When we think of disability, our minds often jump to what is visible – a wheelchair, a cane, a prosthetic limb.
These are visible signs that someone may need understanding, accommodation, or support, and we hopefully act accordingly.
BEYOND ‘SAD’
Depression is a profound example of an invisible disability and can be just as limiting as any other disability.
I often have to explain that depression is not simply “feeling sad”.
It is a medical condition that impairs concentration, decision-making and energy levels. Interacting with the world can be too much of a challenge.
A person might appear “fine”, smiling in public, meeting deadlines, and making small talk. However, at the same time they are battling exhaustion, hopelessness, and a constant mental fog.
This invisibility leads to people, even family members, underestimating the severity of the condition or dismissing it.
A significant challenge for people living with depression is the societal expectation to “snap out of it” or “just be positive”.

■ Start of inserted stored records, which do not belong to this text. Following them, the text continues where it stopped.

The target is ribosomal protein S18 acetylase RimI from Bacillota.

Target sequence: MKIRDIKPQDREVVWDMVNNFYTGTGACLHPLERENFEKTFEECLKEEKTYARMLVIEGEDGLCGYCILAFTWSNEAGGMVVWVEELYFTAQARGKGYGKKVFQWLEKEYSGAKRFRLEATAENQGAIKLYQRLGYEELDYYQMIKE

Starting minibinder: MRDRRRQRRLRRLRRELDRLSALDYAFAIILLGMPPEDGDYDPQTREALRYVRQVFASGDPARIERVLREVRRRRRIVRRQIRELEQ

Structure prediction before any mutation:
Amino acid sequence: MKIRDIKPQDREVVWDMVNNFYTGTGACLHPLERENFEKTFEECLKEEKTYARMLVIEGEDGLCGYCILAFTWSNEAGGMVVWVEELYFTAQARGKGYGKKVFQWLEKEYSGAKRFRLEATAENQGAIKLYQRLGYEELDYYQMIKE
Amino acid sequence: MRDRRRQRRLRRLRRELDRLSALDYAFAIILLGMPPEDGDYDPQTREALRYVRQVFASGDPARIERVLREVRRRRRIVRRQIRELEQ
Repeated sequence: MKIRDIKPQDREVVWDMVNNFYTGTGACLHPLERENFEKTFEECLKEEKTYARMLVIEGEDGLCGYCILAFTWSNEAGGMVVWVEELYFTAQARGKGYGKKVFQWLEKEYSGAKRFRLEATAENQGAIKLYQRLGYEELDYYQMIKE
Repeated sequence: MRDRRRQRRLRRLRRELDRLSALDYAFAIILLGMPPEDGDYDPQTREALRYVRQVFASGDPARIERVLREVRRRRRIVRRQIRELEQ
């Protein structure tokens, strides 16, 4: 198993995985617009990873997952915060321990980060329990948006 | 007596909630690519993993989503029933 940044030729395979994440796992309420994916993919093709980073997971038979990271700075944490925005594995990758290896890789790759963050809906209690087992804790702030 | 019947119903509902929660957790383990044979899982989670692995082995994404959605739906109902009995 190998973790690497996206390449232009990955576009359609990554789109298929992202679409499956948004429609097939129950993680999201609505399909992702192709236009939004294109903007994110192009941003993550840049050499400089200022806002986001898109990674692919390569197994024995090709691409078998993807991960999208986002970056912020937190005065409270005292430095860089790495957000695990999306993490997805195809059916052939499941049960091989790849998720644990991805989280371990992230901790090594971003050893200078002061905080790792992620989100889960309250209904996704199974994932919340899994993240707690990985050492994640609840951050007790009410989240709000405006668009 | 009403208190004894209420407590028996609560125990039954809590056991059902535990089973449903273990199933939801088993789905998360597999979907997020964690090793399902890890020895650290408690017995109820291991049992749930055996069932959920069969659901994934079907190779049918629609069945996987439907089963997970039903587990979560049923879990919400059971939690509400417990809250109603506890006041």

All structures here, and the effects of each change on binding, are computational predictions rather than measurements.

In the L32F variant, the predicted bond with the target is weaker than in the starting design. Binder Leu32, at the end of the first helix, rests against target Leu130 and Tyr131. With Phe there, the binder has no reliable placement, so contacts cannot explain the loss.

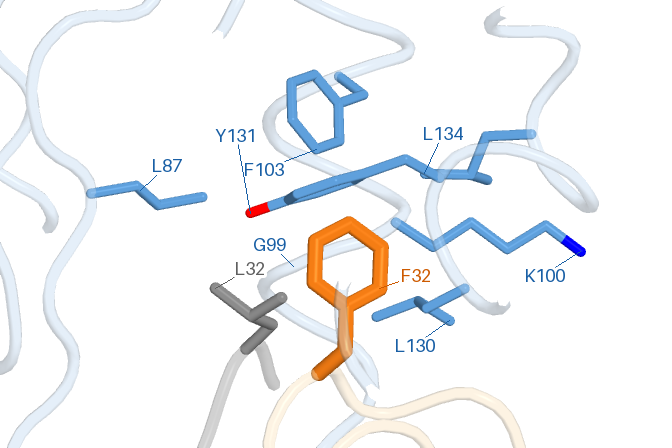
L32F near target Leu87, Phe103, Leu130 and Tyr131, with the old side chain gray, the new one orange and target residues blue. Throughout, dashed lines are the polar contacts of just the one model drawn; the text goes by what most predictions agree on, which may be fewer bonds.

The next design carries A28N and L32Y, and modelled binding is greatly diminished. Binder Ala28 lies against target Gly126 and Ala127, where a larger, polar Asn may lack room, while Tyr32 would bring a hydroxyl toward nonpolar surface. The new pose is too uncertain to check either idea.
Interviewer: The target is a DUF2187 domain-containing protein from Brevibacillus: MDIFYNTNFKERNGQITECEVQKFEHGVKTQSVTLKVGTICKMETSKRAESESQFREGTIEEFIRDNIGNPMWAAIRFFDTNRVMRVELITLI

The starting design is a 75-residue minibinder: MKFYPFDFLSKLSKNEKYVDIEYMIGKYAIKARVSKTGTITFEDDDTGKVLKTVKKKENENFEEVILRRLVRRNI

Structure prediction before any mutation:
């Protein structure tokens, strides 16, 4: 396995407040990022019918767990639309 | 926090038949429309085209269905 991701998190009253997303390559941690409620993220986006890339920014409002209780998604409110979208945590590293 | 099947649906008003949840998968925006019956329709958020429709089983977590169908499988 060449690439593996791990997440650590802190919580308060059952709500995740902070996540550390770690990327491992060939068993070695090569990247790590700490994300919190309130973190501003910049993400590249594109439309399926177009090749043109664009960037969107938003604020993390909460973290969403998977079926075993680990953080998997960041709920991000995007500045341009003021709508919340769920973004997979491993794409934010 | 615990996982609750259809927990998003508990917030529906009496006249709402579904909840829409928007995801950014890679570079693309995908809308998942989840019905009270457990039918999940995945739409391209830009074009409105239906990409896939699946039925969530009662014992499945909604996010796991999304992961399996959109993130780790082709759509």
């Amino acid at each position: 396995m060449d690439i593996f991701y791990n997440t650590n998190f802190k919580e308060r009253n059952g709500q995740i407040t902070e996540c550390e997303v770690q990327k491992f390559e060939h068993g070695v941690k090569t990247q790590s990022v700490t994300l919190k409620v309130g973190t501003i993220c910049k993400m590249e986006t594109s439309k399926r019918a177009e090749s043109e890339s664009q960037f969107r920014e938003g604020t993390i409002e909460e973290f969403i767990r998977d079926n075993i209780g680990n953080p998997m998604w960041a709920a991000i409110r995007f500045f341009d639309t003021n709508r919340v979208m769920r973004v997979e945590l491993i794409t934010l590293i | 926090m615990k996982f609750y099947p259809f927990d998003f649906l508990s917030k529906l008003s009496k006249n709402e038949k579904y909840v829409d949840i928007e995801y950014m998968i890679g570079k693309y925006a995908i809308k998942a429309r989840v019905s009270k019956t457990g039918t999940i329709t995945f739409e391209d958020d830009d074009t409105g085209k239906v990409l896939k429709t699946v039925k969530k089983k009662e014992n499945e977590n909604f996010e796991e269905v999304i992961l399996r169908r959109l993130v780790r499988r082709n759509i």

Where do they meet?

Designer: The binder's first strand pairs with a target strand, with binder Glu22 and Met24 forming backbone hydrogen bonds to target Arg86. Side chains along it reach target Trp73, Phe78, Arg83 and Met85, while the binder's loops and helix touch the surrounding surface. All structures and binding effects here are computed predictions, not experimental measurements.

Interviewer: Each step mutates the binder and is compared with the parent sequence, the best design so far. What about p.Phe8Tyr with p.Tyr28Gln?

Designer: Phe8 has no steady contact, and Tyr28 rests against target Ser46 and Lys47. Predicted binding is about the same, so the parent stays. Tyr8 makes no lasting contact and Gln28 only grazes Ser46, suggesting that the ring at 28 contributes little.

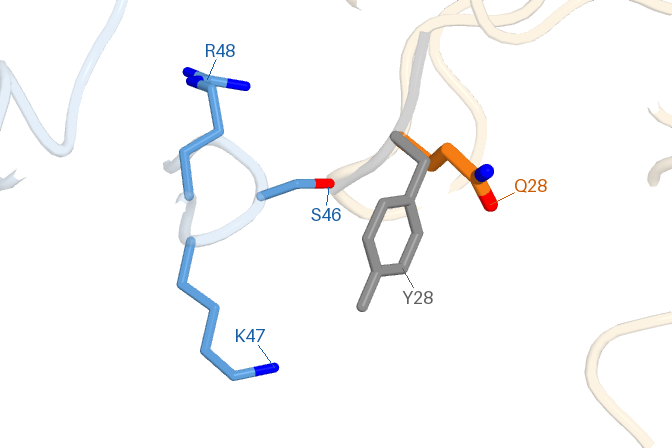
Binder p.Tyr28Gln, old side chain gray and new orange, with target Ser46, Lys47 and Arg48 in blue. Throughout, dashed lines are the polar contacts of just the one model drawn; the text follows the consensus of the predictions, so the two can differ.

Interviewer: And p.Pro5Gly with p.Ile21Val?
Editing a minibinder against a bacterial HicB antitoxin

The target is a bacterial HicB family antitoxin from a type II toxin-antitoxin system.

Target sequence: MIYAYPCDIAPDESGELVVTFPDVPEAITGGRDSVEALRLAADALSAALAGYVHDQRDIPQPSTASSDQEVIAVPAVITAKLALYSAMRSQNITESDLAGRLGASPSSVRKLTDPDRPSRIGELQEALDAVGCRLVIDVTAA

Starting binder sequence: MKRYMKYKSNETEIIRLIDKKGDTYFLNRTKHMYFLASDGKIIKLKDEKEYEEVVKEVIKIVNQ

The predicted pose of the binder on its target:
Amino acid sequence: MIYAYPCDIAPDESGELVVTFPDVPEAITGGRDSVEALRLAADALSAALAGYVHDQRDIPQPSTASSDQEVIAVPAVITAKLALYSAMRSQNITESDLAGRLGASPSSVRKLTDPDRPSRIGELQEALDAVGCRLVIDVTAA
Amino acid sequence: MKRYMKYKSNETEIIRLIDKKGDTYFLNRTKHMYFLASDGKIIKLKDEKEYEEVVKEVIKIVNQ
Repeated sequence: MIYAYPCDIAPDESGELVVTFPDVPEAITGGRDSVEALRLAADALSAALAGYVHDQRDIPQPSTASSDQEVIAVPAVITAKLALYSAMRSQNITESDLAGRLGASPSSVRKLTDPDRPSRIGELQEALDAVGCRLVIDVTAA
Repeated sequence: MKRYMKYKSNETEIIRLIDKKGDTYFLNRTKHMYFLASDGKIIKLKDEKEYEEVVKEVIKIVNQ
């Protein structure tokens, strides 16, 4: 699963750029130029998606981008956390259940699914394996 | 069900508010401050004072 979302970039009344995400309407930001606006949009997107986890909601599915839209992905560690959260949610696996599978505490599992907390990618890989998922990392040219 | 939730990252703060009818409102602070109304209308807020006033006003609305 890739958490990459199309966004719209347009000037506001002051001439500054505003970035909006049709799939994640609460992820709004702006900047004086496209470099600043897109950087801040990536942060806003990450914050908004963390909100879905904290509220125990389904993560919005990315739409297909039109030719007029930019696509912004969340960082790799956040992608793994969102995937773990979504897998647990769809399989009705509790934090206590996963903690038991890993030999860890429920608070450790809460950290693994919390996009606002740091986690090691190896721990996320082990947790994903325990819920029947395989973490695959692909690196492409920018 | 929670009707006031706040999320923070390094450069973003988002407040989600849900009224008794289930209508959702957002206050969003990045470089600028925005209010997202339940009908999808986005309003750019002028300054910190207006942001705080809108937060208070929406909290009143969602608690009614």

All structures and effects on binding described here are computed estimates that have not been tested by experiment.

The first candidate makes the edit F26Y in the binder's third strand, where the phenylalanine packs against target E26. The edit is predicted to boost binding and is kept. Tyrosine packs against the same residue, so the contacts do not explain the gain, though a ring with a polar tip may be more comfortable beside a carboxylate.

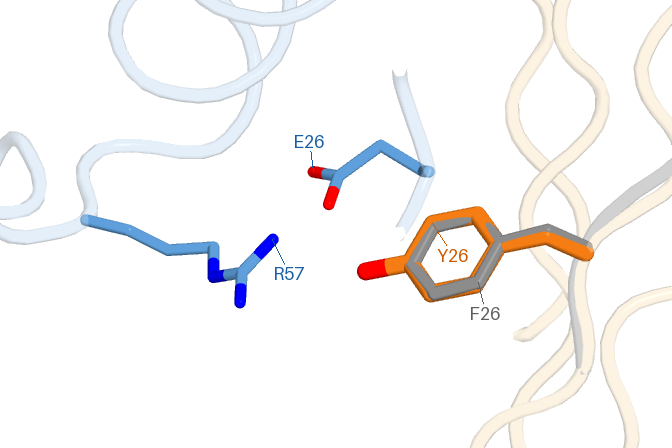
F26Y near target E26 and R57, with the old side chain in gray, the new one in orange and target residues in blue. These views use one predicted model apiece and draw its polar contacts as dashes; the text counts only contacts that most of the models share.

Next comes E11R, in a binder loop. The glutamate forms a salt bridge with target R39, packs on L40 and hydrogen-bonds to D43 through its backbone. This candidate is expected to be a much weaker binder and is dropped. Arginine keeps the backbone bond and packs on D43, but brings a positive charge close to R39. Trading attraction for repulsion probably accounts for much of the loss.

These phrases, however well-intentioned, reveal a fundamental misunderstanding: depression is not a choice.
One of the reasons we struggle with keeping mental health on an even keel is that it is a complex interplay of biological, psychological, and environmental factors.
It requires appropriate treatment, support and understanding.
When depression is not recognised as a legitimate disability, individuals may be denied the workplace flexibility, academic adjustments, or social understanding they need to function.
IT’S UP TO US
We must do better as employers, as a nation, and at every stage in life, to remove the stigma surrounding depression and mental health issues.
This lack of recognition can deepen feelings of isolation and shame, making recovery more complicated.
Recognising depression as a valid disability is not about labelling people.
It means fostering a culture where people feel safe to disclose their struggles without fear of being judged as weak or unreliable.
It is the only way we can stop the pandemic of suicides in the Land of the Brave.
The more we talk openly about depression, the more we chip away at the stigma that keeps it hidden.
Just as ramps and elevators make physical spaces accessible, open dialogue and mental health literacy make emotional spaces safer. Are we brave enough as a nation to do this?
– John Steytler, founding member and managing director of R&J Steytler.